We literally are “standing in between hope and despair” as Steven Curtis Chapman says in his song, “Hallelujah, You are Good”.
“We have this hope as an anchor for the soul, sure and strong. It enters behind the curtain in the most Holy place in Heaven” (Hebrews 6:19).
There is a reason hope is an anchor: because it holds us as we are windblown, tossed and battered by the storms of suffering. We need hope for the things “at hand.” God is not done with our story.
For people living in their “not yet,” we dispense hope to them by believing truth for them. “He is making a way in the wilderness and streams in the wasteland” (Isaiah 43:19). “We must fix our gaze on things that cannot be seen” (2 Corinthians 4:18).

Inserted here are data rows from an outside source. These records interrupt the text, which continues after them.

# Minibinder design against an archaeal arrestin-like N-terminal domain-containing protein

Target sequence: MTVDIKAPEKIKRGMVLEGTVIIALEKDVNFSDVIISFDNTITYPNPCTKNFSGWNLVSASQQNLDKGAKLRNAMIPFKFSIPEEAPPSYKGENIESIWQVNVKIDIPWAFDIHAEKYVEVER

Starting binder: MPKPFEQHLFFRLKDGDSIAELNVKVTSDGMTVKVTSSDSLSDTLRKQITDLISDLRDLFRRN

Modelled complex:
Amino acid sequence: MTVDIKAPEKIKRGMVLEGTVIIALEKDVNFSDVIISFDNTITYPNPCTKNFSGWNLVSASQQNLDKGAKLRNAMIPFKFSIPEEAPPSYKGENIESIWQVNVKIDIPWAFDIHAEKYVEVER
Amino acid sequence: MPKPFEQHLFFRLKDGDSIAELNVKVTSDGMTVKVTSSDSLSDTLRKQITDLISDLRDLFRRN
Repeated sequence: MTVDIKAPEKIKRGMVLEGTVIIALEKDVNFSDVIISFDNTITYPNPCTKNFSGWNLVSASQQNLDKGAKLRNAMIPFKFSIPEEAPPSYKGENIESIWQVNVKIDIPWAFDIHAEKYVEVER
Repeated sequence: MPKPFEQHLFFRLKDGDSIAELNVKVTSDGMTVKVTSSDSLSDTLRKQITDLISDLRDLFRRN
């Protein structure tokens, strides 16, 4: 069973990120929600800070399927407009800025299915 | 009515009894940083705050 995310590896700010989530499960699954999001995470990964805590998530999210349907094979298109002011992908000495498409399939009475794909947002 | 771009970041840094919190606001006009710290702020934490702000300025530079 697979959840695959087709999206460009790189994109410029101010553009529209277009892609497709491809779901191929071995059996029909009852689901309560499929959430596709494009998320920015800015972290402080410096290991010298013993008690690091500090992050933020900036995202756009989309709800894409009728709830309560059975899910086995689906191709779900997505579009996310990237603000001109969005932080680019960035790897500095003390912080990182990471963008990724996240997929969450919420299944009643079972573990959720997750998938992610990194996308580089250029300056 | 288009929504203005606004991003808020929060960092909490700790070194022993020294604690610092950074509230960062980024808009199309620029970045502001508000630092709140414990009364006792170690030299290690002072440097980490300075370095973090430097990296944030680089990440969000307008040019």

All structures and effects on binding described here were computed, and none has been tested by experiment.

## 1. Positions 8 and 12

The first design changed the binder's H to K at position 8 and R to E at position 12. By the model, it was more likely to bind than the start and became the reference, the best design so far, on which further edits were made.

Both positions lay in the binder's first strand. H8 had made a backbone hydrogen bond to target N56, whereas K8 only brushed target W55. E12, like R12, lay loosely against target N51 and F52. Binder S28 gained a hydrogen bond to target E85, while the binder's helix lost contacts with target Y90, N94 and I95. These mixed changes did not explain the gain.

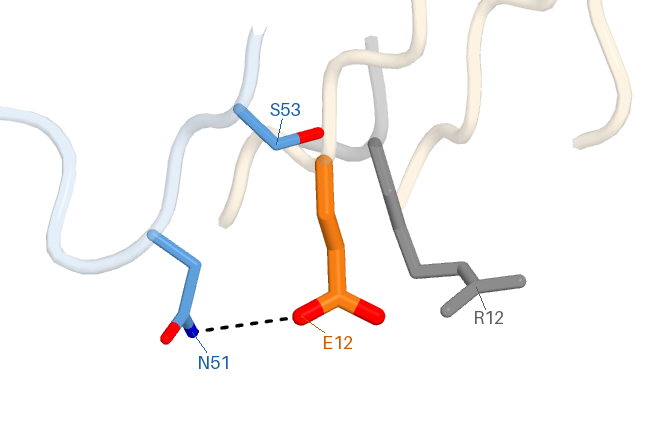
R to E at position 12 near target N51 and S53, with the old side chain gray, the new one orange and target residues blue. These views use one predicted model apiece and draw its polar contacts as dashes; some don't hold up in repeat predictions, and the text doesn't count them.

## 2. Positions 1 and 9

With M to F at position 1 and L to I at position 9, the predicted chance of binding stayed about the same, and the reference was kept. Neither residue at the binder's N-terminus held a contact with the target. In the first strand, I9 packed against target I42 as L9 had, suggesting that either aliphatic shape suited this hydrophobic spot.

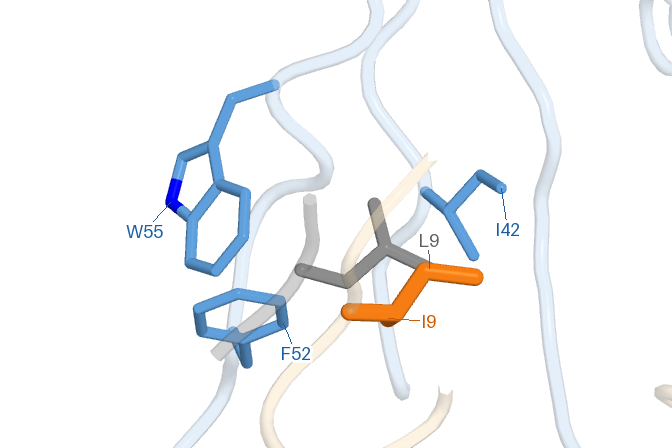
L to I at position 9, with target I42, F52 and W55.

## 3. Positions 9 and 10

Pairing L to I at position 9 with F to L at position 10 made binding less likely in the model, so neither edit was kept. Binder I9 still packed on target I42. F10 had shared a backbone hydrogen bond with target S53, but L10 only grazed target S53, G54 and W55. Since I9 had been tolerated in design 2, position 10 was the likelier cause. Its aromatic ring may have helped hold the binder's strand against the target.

We allow their hope to limp until the Spirit steps in to allow them to abound in hope. “Now may the God of hope fill you with all joy and peace in believing, so that you will abound in hope by the power of the Holy Spirit” (Romans 15:13).
I believe these words by Joni Eareckson Tada. I have experienced them: “The greatest good suffering can do for me is to increase my capacity for God.”
So, as your encounter suffering people, let Joni’s words become your prayer. “Father let my presence, let my words and let my help increase this soul’s capacity for you.”